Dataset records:
Content starts
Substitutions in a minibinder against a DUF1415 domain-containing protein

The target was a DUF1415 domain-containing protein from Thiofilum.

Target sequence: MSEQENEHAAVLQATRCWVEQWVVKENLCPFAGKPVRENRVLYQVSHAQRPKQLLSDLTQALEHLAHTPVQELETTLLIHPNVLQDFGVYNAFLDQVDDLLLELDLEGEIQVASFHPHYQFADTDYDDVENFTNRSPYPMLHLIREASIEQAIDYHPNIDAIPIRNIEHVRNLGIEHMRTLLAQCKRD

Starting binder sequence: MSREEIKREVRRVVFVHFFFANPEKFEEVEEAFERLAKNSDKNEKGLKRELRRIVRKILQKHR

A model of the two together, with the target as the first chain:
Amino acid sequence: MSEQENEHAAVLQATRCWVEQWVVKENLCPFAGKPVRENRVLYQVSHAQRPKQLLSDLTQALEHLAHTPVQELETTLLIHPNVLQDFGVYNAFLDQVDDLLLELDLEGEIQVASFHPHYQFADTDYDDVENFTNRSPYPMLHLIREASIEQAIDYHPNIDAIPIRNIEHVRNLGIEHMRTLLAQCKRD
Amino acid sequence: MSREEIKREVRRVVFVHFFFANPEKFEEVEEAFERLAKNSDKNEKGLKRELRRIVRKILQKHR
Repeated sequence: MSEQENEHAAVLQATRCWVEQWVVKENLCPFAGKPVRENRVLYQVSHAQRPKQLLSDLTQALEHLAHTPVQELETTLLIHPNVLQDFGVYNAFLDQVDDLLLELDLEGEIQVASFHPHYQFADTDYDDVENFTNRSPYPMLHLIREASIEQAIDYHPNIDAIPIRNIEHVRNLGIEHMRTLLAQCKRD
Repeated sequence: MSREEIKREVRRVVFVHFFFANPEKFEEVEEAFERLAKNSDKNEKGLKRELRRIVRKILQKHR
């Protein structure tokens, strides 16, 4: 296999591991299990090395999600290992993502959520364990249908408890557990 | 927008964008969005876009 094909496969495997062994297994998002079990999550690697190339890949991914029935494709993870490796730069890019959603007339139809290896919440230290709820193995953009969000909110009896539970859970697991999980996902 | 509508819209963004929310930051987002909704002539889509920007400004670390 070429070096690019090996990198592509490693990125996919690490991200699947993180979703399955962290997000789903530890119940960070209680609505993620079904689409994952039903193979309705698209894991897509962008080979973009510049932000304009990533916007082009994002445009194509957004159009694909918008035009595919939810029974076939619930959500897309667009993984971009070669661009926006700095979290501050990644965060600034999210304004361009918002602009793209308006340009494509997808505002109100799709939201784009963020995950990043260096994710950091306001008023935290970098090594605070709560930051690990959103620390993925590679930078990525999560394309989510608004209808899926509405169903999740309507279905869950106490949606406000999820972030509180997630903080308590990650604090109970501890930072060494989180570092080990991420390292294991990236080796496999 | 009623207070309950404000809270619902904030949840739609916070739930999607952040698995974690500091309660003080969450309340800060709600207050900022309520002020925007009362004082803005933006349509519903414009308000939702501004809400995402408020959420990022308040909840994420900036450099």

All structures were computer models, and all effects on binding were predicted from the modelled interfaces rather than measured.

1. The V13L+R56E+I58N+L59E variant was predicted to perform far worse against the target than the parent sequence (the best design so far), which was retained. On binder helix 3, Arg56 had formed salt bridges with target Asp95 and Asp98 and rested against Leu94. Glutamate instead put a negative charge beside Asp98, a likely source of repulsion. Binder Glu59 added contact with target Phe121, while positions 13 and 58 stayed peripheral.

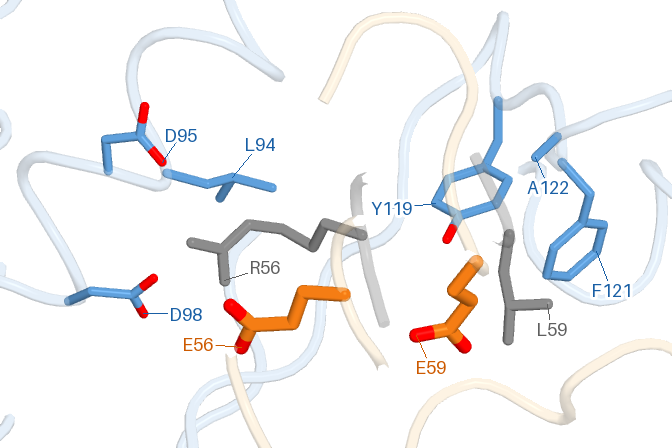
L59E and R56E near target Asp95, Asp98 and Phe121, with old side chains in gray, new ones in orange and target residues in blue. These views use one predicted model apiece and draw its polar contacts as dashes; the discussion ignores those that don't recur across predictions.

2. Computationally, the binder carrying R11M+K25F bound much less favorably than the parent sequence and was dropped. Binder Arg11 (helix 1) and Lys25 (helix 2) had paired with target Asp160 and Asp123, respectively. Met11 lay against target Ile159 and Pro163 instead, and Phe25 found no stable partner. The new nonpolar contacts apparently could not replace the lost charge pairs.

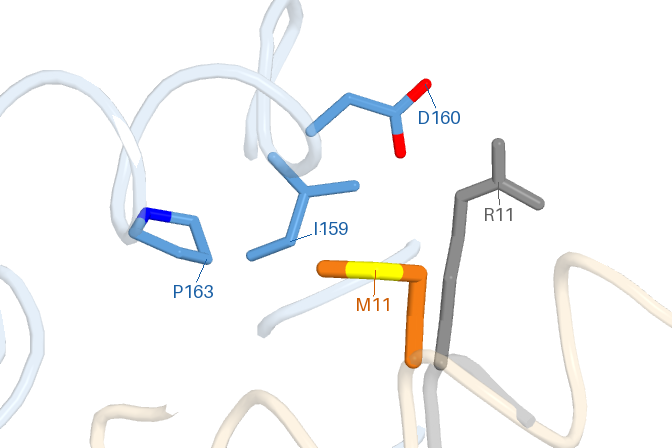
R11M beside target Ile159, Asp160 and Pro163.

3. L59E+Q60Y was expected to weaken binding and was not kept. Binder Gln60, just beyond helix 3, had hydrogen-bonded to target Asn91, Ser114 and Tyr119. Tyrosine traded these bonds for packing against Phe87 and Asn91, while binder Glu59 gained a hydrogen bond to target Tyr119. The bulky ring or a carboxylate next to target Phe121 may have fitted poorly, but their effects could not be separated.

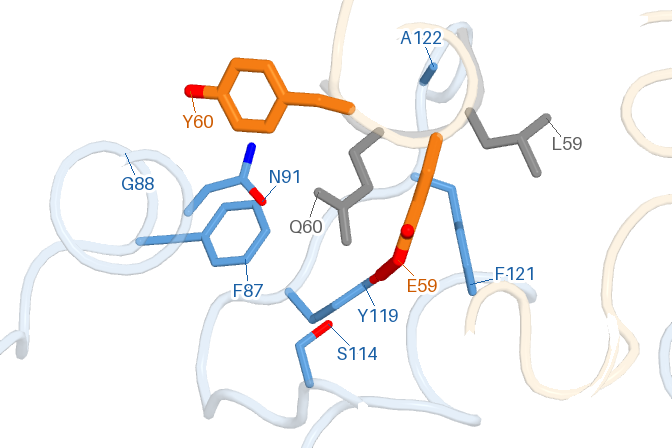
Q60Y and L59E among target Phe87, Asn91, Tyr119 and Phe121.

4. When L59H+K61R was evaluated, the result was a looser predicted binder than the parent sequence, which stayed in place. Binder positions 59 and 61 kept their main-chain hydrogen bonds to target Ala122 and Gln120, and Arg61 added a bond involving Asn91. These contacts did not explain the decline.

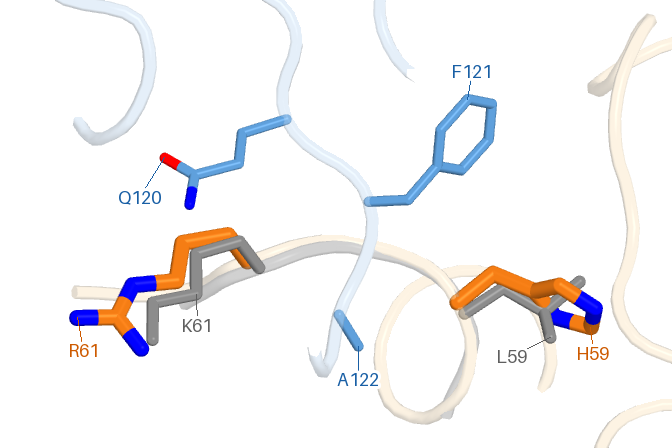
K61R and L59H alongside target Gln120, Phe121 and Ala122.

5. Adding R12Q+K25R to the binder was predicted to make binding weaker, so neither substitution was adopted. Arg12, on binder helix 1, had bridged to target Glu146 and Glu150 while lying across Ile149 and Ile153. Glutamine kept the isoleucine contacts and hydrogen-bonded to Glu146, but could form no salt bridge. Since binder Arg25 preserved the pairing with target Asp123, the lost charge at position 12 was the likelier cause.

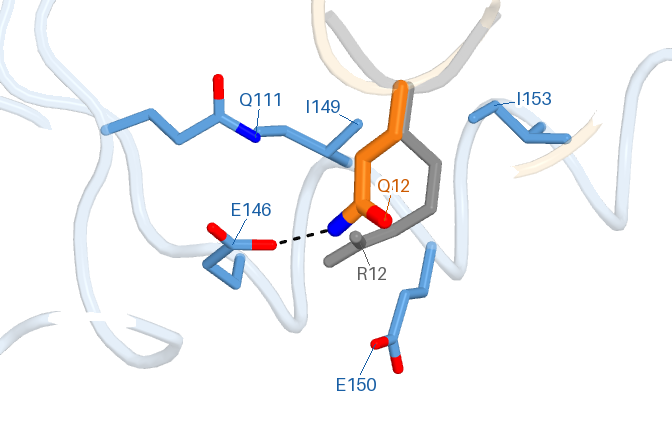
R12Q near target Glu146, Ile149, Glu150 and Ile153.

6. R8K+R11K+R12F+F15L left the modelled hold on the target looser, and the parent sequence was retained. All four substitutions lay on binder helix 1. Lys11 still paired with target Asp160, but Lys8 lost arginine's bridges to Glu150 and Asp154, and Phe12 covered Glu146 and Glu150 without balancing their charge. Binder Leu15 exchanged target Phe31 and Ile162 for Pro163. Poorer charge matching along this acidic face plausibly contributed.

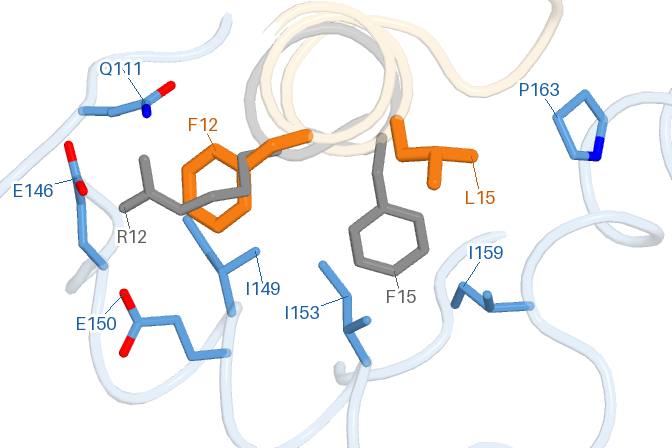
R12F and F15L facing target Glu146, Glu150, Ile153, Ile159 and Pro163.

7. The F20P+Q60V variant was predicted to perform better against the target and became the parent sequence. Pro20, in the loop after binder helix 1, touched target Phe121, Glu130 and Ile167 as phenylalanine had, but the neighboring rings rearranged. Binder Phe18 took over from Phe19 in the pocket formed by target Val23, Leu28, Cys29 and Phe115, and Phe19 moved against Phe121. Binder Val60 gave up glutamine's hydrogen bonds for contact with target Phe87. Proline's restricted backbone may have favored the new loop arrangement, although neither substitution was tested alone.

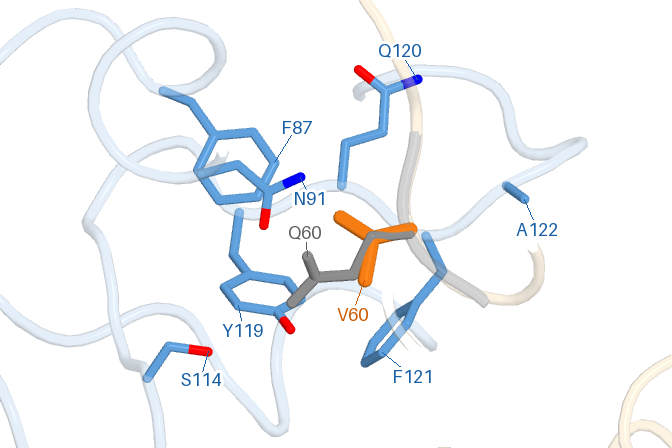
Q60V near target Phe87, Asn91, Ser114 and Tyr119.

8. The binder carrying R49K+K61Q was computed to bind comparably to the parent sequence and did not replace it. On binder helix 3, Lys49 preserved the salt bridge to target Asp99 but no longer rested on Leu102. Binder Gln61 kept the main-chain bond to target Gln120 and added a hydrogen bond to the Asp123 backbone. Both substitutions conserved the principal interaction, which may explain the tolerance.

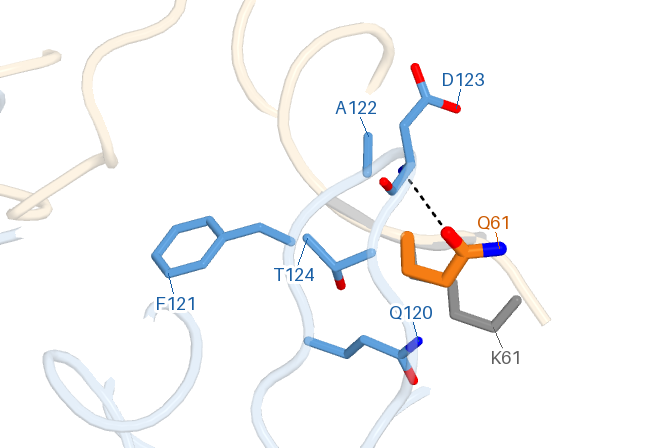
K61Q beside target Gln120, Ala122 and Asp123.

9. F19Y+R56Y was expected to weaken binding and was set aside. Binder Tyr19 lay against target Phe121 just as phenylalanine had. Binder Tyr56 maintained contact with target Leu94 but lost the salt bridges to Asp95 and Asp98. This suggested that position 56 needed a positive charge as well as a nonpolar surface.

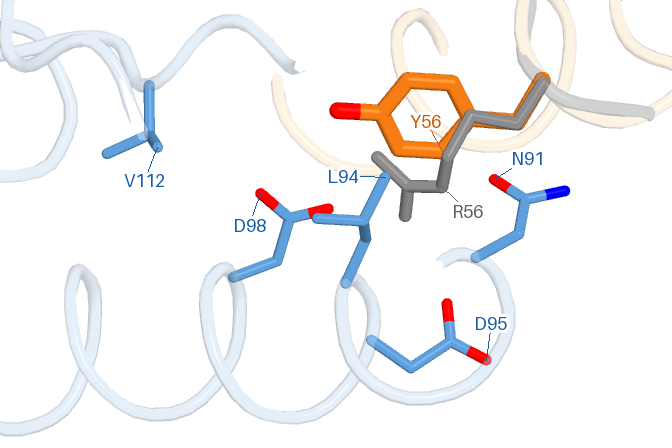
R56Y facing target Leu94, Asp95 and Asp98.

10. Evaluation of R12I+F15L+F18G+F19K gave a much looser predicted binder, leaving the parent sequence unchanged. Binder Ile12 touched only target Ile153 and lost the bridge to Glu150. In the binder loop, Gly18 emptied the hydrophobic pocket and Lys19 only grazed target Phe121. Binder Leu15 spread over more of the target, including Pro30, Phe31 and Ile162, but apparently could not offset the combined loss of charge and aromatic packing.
Content ends
EXERCISE: An exact copy of the records above is needed, free of pictures.

RESULT FOR THIS EXERCISE:
Substitutions in a minibinder against a DUF1415 domain-containing protein

The target was a DUF1415 domain-containing protein from Thiofilum.

Target sequence: MSEQENEHAAVLQATRCWVEQWVVKENLCPFAGKPVRENRVLYQVSHAQRPKQLLSDLTQALEHLAHTPVQELETTLLIHPNVLQDFGVYNAFLDQVDDLLLELDLEGEIQVASFHPHYQFADTDYDDVENFTNRSPYPMLHLIREASIEQAIDYHPNIDAIPIRNIEHVRNLGIEHMRTLLAQCKRD

Starting binder sequence: MSREEIKREVRRVVFVHFFFANPEKFEEVEEAFERLAKNSDKNEKGLKRELRRIVRKILQKHR

A model of the two together, with the target as the first chain:
Amino acid sequence: MSEQENEHAAVLQATRCWVEQWVVKENLCPFAGKPVRENRVLYQVSHAQRPKQLLSDLTQALEHLAHTPVQELETTLLIHPNVLQDFGVYNAFLDQVDDLLLELDLEGEIQVASFHPHYQFADTDYDDVENFTNRSPYPMLHLIREASIEQAIDYHPNIDAIPIRNIEHVRNLGIEHMRTLLAQCKRD
Amino acid sequence: MSREEIKREVRRVVFVHFFFANPEKFEEVEEAFERLAKNSDKNEKGLKRELRRIVRKILQKHR
Repeated sequence: MSEQENEHAAVLQATRCWVEQWVVKENLCPFAGKPVRENRVLYQVSHAQRPKQLLSDLTQALEHLAHTPVQELETTLLIHPNVLQDFGVYNAFLDQVDDLLLELDLEGEIQVASFHPHYQFADTDYDDVENFTNRSPYPMLHLIREASIEQAIDYHPNIDAIPIRNIEHVRNLGIEHMRTLLAQCKRD
Repeated sequence: MSREEIKREVRRVVFVHFFFANPEKFEEVEEAFERLAKNSDKNEKGLKRELRRIVRKILQKHR
């Protein structure tokens, strides 16, 4: 296999591991299990090395999600290992993502959520364990249908408890557990 | 927008964008969005876009 094909496969495997062994297994998002079990999550690697190339890949991914029935494709993870490796730069890019959603007339139809290896919440230290709820193995953009969000909110009896539970859970697991999980996902 | 509508819209963004929310930051987002909704002539889509920007400004670390 070429070096690019090996990198592509490693990125996919690490991200699947993180979703399955962290997000789903530890119940960070209680609505993620079904689409994952039903193979309705698209894991897509962008080979973009510049932000304009990533916007082009994002445009194509957004159009694909918008035009595919939810029974076939619930959500897309667009993984971009070669661009926006700095979290501050990644965060600034999210304004361009918002602009793209308006340009494509997808505002109100799709939201784009963020995950990043260096994710950091306001008023935290970098090594605070709560930051690990959103620390993925590679930078990525999560394309989510608004209808899926509405169903999740309507279905869950106490949606406000999820972030509180997630903080308590990650604090109970501890930072060494989180570092080990991420390292294991990236080796496999 | 009623207070309950404000809270619902904030949840739609916070739930999607952040698995974690500091309660003080969450309340800060709600207050900022309520002020925007009362004082803005933006349509519903414009308000939702501004809400995402408020959420990022308040909840994420900036450099």

All structures were computer models, and all effects on binding were predicted from the modelled interfaces rather than measured.

1. The V13L+R56E+I58N+L59E variant was predicted to perform far worse against the target than the parent sequence (the best design so far), which was retained. On binder helix 3, Arg56 had formed salt bridges with target Asp95 and Asp98 and rested against Leu94. Glutamate instead put a negative charge beside Asp98, a likely source of repulsion. Binder Glu59 added contact with target Phe121, while positions 13 and 58 stayed peripheral.

L59E and R56E near target Asp95, Asp98 and Phe121, with old side chains in gray, new ones in orange and target residues in blue. These views use one predicted model apiece and draw its polar contacts as dashes; the discussion ignores those that don't recur across predictions.

2. Computationally, the binder carrying R11M+K25F bound much less favorably than the parent sequence and was dropped. Binder Arg11 (helix 1) and Lys25 (helix 2) had paired with target Asp160 and Asp123, respectively. Met11 lay against target Ile159 and Pro163 instead, and Phe25 found no stable partner. The new nonpolar contacts apparently could not replace the lost charge pairs.

R11M beside target Ile159, Asp160 and Pro163.

3. L59E+Q60Y was expected to weaken binding and was not kept. Binder Gln60, just beyond helix 3, had hydrogen-bonded to target Asn91, Ser114 and Tyr119. Tyrosine traded these bonds for packing against Phe87 and Asn91, while binder Glu59 gained a hydrogen bond to target Tyr119. The bulky ring or a carboxylate next to target Phe121 may have fitted poorly, but their effects could not be separated.

Q60Y and L59E among target Phe87, Asn91, Tyr119 and Phe121.

4. When L59H+K61R was evaluated, the result was a looser predicted binder than the parent sequence, which stayed in place. Binder positions 59 and 61 kept their main-chain hydrogen bonds to target Ala122 and Gln120, and Arg61 added a bond involving Asn91. These contacts did not explain the decline.

K61R and L59H alongside target Gln120, Phe121 and Ala122.

5. Adding R12Q+K25R to the binder was predicted to make binding weaker, so neither substitution was adopted. Arg12, on binder helix 1, had bridged to target Glu146 and Glu150 while lying across Ile149 and Ile153. Glutamine kept the isoleucine contacts and hydrogen-bonded to Glu146, but could form no salt bridge. Since binder Arg25 preserved the pairing with target Asp123, the lost charge at position 12 was the likelier cause.

R12Q near target Glu146, Ile149, Glu150 and Ile153.

6. R8K+R11K+R12F+F15L left the modelled hold on the target looser, and the parent sequence was retained. All four substitutions lay on binder helix 1. Lys11 still paired with target Asp160, but Lys8 lost arginine's bridges to Glu150 and Asp154, and Phe12 covered Glu146 and Glu150 without balancing their charge. Binder Leu15 exchanged target Phe31 and Ile162 for Pro163. Poorer charge matching along this acidic face plausibly contributed.

R12F and F15L facing target Glu146, Glu150, Ile153, Ile159 and Pro163.

7. The F20P+Q60V variant was predicted to perform better against the target and became the parent sequence. Pro20, in the loop after binder helix 1, touched target Phe121, Glu130 and Ile167 as phenylalanine had, but the neighboring rings rearranged. Binder Phe18 took over from Phe19 in the pocket formed by target Val23, Leu28, Cys29 and Phe115, and Phe19 moved against Phe121. Binder Val60 gave up glutamine's hydrogen bonds for contact with target Phe87. Proline's restricted backbone may have favored the new loop arrangement, although neither substitution was tested alone.

Q60V near target Phe87, Asn91, Ser114 and Tyr119.

8. The binder carrying R49K+K61Q was computed to bind comparably to the parent sequence and did not replace it. On binder helix 3, Lys49 preserved the salt bridge to target Asp99 but no longer rested on Leu102. Binder Gln61 kept the main-chain bond to target Gln120 and added a hydrogen bond to the Asp123 backbone. Both substitutions conserved the principal interaction, which may explain the tolerance.

K61Q beside target Gln120, Ala122 and Asp123.

9. F19Y+R56Y was expected to weaken binding and was set aside. Binder Tyr19 lay against target Phe121 just as phenylalanine had. Binder Tyr56 maintained contact with target Leu94 but lost the salt bridges to Asp95 and Asp98. This suggested that position 56 needed a positive charge as well as a nonpolar surface.

R56Y facing target Leu94, Asp95 and Asp98.

10. Evaluation of R12I+F15L+F18G+F19K gave a much looser predicted binder, leaving the parent sequence unchanged. Binder Ile12 touched only target Ile153 and lost the bridge to Glu150. In the binder loop, Gly18 emptied the hydrophobic pocket and Lys19 only grazed target Phe121. Binder Leu15 spread over more of the target, including Pro30, Phe31 and Ile162, but apparently could not offset the combined loss of charge and aromatic packing.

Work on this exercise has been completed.